Go through the data and copy every line exactly, but not the images.

*** SUPPLIED DATA ***

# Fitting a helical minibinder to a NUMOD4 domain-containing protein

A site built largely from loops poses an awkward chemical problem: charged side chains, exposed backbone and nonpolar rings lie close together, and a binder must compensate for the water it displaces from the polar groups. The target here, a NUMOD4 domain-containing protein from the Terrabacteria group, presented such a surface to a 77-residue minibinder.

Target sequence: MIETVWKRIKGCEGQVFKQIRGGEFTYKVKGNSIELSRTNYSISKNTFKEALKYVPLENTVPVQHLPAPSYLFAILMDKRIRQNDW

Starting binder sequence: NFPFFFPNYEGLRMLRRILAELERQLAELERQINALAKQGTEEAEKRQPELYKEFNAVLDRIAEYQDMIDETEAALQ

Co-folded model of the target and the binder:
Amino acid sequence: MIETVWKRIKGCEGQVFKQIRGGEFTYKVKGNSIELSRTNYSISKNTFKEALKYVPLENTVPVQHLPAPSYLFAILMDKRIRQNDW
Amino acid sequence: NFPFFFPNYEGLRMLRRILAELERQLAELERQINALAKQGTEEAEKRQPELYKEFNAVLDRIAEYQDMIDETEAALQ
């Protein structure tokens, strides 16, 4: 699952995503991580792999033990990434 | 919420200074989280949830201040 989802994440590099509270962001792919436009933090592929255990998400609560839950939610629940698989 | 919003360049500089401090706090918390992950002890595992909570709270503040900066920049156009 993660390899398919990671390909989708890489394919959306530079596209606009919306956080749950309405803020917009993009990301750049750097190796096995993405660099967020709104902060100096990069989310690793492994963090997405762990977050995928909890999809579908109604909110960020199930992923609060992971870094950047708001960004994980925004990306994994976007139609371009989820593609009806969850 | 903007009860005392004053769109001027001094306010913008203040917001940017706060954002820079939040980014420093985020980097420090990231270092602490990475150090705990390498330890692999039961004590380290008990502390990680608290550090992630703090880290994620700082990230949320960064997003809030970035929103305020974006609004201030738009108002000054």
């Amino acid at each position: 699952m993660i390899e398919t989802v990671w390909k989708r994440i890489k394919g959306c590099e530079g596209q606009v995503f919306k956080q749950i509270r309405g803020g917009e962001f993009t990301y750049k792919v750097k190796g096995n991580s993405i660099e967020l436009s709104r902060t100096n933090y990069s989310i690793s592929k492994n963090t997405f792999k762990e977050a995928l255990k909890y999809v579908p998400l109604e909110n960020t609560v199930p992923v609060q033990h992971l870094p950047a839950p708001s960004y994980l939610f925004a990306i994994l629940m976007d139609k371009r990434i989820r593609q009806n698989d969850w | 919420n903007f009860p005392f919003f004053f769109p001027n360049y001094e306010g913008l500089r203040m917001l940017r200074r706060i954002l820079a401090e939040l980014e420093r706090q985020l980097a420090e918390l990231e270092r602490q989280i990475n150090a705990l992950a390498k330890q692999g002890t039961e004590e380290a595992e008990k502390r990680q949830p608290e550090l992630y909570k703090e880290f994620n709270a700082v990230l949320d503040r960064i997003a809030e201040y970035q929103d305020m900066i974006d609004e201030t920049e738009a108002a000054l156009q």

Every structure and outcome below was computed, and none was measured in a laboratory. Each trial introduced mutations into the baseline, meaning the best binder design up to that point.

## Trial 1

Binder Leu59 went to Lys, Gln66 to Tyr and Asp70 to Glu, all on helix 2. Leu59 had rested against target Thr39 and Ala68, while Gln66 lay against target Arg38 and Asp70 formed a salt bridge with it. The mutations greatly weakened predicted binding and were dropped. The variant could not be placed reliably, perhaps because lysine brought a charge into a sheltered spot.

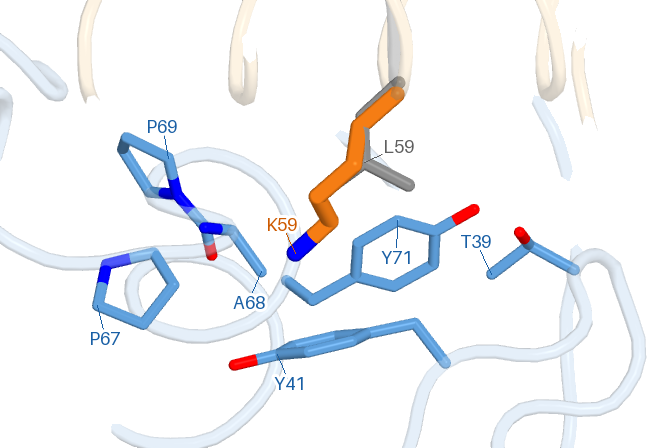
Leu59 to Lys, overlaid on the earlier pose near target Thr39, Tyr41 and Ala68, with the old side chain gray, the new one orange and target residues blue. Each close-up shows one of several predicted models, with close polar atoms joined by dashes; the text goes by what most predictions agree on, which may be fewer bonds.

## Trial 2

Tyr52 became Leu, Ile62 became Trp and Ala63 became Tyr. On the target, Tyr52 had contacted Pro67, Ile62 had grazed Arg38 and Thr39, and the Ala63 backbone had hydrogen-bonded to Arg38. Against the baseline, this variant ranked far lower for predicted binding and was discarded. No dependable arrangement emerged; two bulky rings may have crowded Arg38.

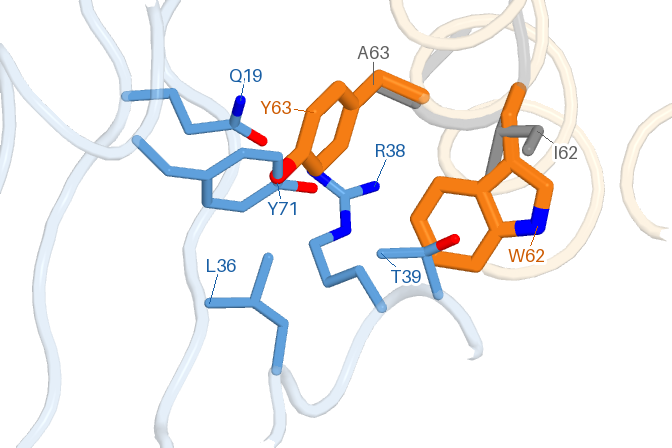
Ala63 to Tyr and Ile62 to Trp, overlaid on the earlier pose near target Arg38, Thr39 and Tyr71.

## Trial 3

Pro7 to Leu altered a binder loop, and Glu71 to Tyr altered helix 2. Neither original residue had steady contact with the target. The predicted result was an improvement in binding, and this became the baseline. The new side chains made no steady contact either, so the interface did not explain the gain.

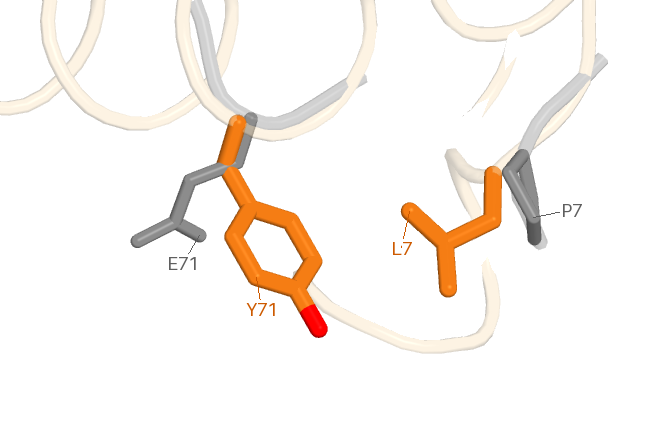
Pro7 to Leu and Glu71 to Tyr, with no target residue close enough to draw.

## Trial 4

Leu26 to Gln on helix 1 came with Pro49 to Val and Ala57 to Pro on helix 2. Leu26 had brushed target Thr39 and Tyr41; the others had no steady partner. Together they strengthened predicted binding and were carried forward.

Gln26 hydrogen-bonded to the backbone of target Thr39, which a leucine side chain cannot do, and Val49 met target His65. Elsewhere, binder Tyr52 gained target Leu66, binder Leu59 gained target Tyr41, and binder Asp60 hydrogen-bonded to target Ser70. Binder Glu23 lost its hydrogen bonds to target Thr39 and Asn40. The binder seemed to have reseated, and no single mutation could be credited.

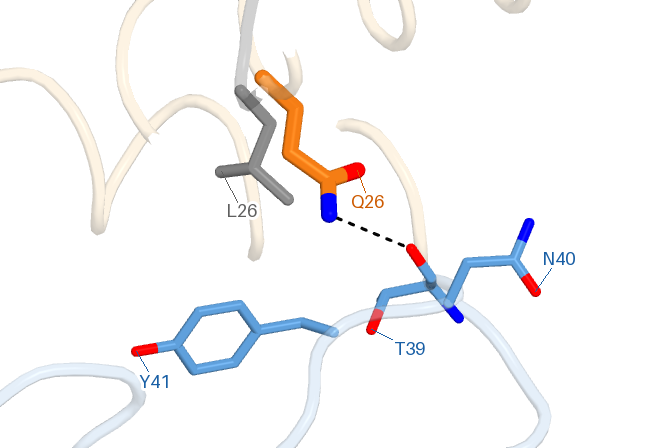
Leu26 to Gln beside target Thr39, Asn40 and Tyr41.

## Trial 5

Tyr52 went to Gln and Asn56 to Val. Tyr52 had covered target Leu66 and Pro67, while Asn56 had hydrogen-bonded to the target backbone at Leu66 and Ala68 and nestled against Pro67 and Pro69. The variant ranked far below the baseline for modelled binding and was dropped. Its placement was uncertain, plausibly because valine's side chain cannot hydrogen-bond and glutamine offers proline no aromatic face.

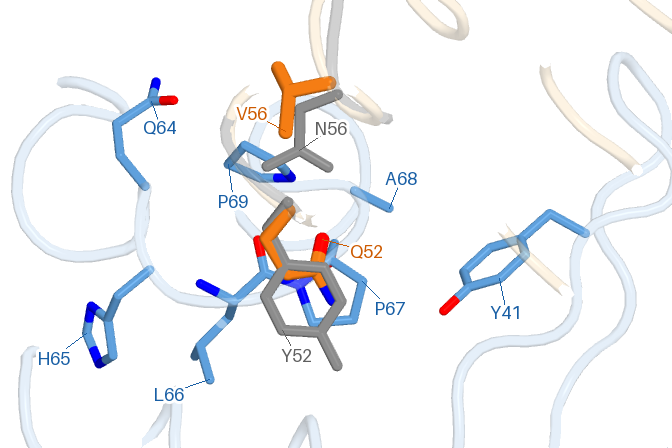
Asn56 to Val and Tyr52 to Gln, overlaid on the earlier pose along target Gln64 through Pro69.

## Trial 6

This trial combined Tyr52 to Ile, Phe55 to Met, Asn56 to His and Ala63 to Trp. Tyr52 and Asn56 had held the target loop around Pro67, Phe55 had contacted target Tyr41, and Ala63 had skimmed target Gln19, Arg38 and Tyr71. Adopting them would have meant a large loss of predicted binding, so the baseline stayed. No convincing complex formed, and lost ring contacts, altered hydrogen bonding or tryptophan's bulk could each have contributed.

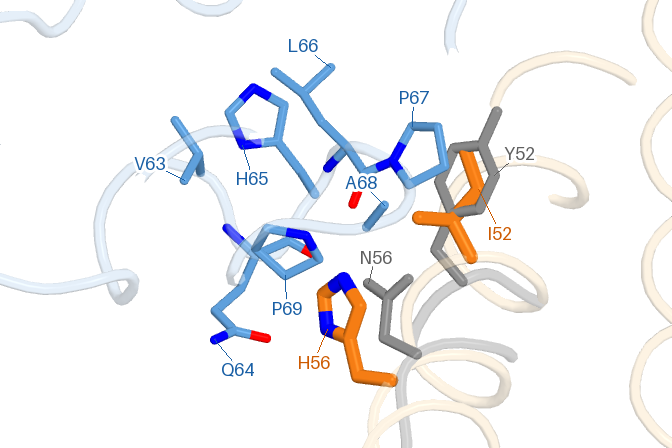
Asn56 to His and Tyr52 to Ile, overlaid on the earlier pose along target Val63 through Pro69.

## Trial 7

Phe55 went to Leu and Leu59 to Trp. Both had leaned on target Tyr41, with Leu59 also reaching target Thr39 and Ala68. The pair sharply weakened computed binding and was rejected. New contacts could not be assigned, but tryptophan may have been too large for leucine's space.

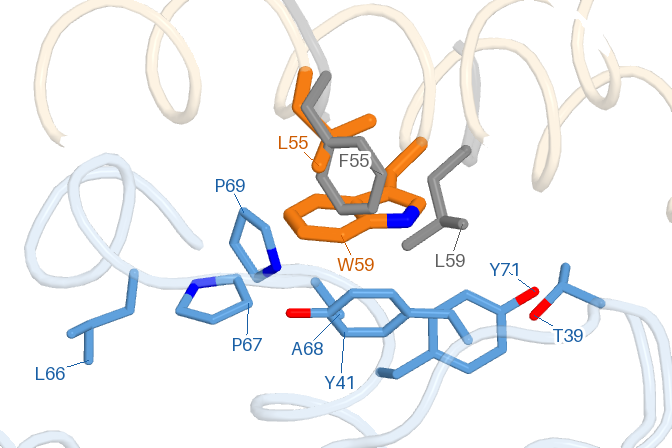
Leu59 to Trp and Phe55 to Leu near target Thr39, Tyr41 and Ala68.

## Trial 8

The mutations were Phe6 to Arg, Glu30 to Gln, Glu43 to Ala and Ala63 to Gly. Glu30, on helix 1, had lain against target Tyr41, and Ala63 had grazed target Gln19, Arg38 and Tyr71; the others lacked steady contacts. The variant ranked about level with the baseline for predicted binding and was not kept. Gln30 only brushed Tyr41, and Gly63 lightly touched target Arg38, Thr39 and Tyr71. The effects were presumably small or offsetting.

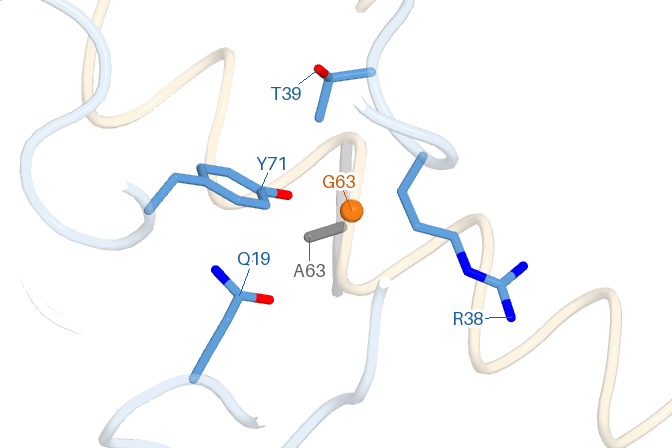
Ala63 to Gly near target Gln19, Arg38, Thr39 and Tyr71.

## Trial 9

*** End of SUPPLIED DATA ***

**THE COMPLETED TASK**
# Fitting a helical minibinder to a NUMOD4 domain-containing protein

A site built largely from loops poses an awkward chemical problem: charged side chains, exposed backbone and nonpolar rings lie close together, and a binder must compensate for the water it displaces from the polar groups. The target here, a NUMOD4 domain-containing protein from the Terrabacteria group, presented such a surface to a 77-residue minibinder.

Target sequence: MIETVWKRIKGCEGQVFKQIRGGEFTYKVKGNSIELSRTNYSISKNTFKEALKYVPLENTVPVQHLPAPSYLFAILMDKRIRQNDW

Starting binder sequence: NFPFFFPNYEGLRMLRRILAELERQLAELERQINALAKQGTEEAEKRQPELYKEFNAVLDRIAEYQDMIDETEAALQ

Co-folded model of the target and the binder:
Amino acid sequence: MIETVWKRIKGCEGQVFKQIRGGEFTYKVKGNSIELSRTNYSISKNTFKEALKYVPLENTVPVQHLPAPSYLFAILMDKRIRQNDW
Amino acid sequence: NFPFFFPNYEGLRMLRRILAELERQLAELERQINALAKQGTEEAEKRQPELYKEFNAVLDRIAEYQDMIDETEAALQ
């Protein structure tokens, strides 16, 4: 699952995503991580792999033990990434 | 919420200074989280949830201040 989802994440590099509270962001792919436009933090592929255990998400609560839950939610629940698989 | 919003360049500089401090706090918390992950002890595992909570709270503040900066920049156009 993660390899398919990671390909989708890489394919959306530079596209606009919306956080749950309405803020917009993009990301750049750097190796096995993405660099967020709104902060100096990069989310690793492994963090997405762990977050995928909890999809579908109604909110960020199930992923609060992971870094950047708001960004994980925004990306994994976007139609371009989820593609009806969850 | 903007009860005392004053769109001027001094306010913008203040917001940017706060954002820079939040980014420093985020980097420090990231270092602490990475150090705990390498330890692999039961004590380290008990502390990680608290550090992630703090880290994620700082990230949320960064997003809030970035929103305020974006609004201030738009108002000054």
């Amino acid at each position: 699952m993660i390899e398919t989802v990671w390909k989708r994440i890489k394919g959306c590099e530079g596209q606009v995503f919306k956080q749950i509270r309405g803020g917009e962001f993009t990301y750049k792919v750097k190796g096995n991580s993405i660099e967020l436009s709104r902060t100096n933090y990069s989310i690793s592929k492994n963090t997405f792999k762990e977050a995928l255990k909890y999809v579908p998400l109604e909110n960020t609560v199930p992923v609060q033990h992971l870094p950047a839950p708001s960004y994980l939610f925004a990306i994994l629940m976007d139609k371009r990434i989820r593609q009806n698989d969850w | 919420n903007f009860p005392f919003f004053f769109p001027n360049y001094e306010g913008l500089r203040m917001l940017r200074r706060i954002l820079a401090e939040l980014e420093r706090q985020l980097a420090e918390l990231e270092r602490q989280i990475n150090a705990l992950a390498k330890q692999g002890t039961e004590e380290a595992e008990k502390r990680q949830p608290e550090l992630y909570k703090e880290f994620n709270a700082v990230l949320d503040r960064i997003a809030e201040y970035q929103d305020m900066i974006d609004e201030t920049e738009a108002a000054l156009q």

Every structure and outcome below was computed, and none was measured in a laboratory. Each trial introduced mutations into the baseline, meaning the best binder design up to that point.

## Trial 1

Binder Leu59 went to Lys, Gln66 to Tyr and Asp70 to Glu, all on helix 2. Leu59 had rested against target Thr39 and Ala68, while Gln66 lay against target Arg38 and Asp70 formed a salt bridge with it. The mutations greatly weakened predicted binding and were dropped. The variant could not be placed reliably, perhaps because lysine brought a charge into a sheltered spot.

Leu59 to Lys, overlaid on the earlier pose near target Thr39, Tyr41 and Ala68, with the old side chain gray, the new one orange and target residues blue. Each close-up shows one of several predicted models, with close polar atoms joined by dashes; the text goes by what most predictions agree on, which may be fewer bonds.

## Trial 2

Tyr52 became Leu, Ile62 became Trp and Ala63 became Tyr. On the target, Tyr52 had contacted Pro67, Ile62 had grazed Arg38 and Thr39, and the Ala63 backbone had hydrogen-bonded to Arg38. Against the baseline, this variant ranked far lower for predicted binding and was discarded. No dependable arrangement emerged; two bulky rings may have crowded Arg38.

Ala63 to Tyr and Ile62 to Trp, overlaid on the earlier pose near target Arg38, Thr39 and Tyr71.

## Trial 3

Pro7 to Leu altered a binder loop, and Glu71 to Tyr altered helix 2. Neither original residue had steady contact with the target. The predicted result was an improvement in binding, and this became the baseline. The new side chains made no steady contact either, so the interface did not explain the gain.

Pro7 to Leu and Glu71 to Tyr, with no target residue close enough to draw.

## Trial 4

Leu26 to Gln on helix 1 came with Pro49 to Val and Ala57 to Pro on helix 2. Leu26 had brushed target Thr39 and Tyr41; the others had no steady partner. Together they strengthened predicted binding and were carried forward.

Gln26 hydrogen-bonded to the backbone of target Thr39, which a leucine side chain cannot do, and Val49 met target His65. Elsewhere, binder Tyr52 gained target Leu66, binder Leu59 gained target Tyr41, and binder Asp60 hydrogen-bonded to target Ser70. Binder Glu23 lost its hydrogen bonds to target Thr39 and Asn40. The binder seemed to have reseated, and no single mutation could be credited.

Leu26 to Gln beside target Thr39, Asn40 and Tyr41.

## Trial 5

Tyr52 went to Gln and Asn56 to Val. Tyr52 had covered target Leu66 and Pro67, while Asn56 had hydrogen-bonded to the target backbone at Leu66 and Ala68 and nestled against Pro67 and Pro69. The variant ranked far below the baseline for modelled binding and was dropped. Its placement was uncertain, plausibly because valine's side chain cannot hydrogen-bond and glutamine offers proline no aromatic face.

Asn56 to Val and Tyr52 to Gln, overlaid on the earlier pose along target Gln64 through Pro69.

## Trial 6

This trial combined Tyr52 to Ile, Phe55 to Met, Asn56 to His and Ala63 to Trp. Tyr52 and Asn56 had held the target loop around Pro67, Phe55 had contacted target Tyr41, and Ala63 had skimmed target Gln19, Arg38 and Tyr71. Adopting them would have meant a large loss of predicted binding, so the baseline stayed. No convincing complex formed, and lost ring contacts, altered hydrogen bonding or tryptophan's bulk could each have contributed.

Asn56 to His and Tyr52 to Ile, overlaid on the earlier pose along target Val63 through Pro69.

## Trial 7

Phe55 went to Leu and Leu59 to Trp. Both had leaned on target Tyr41, with Leu59 also reaching target Thr39 and Ala68. The pair sharply weakened computed binding and was rejected. New contacts could not be assigned, but tryptophan may have been too large for leucine's space.

Leu59 to Trp and Phe55 to Leu near target Thr39, Tyr41 and Ala68.

## Trial 8

The mutations were Phe6 to Arg, Glu30 to Gln, Glu43 to Ala and Ala63 to Gly. Glu30, on helix 1, had lain against target Tyr41, and Ala63 had grazed target Gln19, Arg38 and Tyr71; the others lacked steady contacts. The variant ranked about level with the baseline for predicted binding and was not kept. Gln30 only brushed Tyr41, and Gly63 lightly touched target Arg38, Thr39 and Tyr71. The effects were presumably small or offsetting.

Ala63 to Gly near target Gln19, Arg38, Thr39 and Tyr71.

## Trial 9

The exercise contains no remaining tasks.